## [Records supplied]
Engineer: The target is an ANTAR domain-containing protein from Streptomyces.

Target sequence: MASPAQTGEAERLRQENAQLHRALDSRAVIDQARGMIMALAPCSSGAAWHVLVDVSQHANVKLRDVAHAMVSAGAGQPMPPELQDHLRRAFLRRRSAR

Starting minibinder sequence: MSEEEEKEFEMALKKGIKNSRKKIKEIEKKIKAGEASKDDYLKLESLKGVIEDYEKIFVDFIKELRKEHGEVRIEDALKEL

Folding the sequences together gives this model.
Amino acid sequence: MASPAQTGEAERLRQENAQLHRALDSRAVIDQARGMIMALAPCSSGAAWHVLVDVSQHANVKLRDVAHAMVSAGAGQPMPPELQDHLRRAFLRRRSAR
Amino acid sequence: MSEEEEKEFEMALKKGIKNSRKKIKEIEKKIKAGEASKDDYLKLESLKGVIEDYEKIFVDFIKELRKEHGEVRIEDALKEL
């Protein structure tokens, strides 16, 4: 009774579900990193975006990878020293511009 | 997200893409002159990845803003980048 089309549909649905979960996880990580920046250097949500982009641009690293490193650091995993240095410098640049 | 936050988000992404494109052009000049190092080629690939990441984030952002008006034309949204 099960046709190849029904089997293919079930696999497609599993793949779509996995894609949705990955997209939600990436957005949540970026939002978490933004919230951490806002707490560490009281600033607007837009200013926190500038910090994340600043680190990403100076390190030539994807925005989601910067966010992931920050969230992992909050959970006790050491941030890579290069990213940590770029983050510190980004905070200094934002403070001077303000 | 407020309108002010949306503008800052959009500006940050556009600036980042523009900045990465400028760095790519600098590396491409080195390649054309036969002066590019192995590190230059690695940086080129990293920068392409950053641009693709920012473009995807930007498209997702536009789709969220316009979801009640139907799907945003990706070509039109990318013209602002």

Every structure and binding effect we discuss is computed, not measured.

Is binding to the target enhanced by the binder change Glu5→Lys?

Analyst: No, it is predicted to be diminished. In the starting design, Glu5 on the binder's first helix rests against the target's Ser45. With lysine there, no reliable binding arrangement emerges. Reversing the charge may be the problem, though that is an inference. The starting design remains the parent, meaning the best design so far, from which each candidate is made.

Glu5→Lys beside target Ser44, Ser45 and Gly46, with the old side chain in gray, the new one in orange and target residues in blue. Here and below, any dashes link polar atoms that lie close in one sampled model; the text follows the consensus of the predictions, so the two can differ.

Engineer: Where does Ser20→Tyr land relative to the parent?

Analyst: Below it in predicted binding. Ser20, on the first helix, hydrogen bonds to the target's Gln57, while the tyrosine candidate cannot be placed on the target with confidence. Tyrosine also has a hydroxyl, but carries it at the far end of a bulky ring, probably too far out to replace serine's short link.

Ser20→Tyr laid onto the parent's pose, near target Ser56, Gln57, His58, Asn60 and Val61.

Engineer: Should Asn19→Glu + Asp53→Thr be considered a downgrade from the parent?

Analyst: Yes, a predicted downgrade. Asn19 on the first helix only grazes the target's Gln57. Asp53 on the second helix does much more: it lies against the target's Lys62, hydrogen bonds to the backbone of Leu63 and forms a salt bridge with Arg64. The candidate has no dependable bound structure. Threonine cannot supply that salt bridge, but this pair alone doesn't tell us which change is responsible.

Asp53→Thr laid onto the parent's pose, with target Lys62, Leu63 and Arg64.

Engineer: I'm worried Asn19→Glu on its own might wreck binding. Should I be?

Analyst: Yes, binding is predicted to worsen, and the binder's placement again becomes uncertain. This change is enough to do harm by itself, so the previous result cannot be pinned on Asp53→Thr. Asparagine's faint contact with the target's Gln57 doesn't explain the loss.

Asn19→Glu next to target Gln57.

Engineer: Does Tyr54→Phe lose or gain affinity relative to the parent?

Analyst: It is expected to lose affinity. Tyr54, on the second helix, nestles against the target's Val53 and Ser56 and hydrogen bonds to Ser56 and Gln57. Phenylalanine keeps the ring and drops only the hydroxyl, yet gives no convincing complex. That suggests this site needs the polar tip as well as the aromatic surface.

## [Exercise description]
Give the number of lines above that hold "Amino", with no other words.

## [Solved problem]
2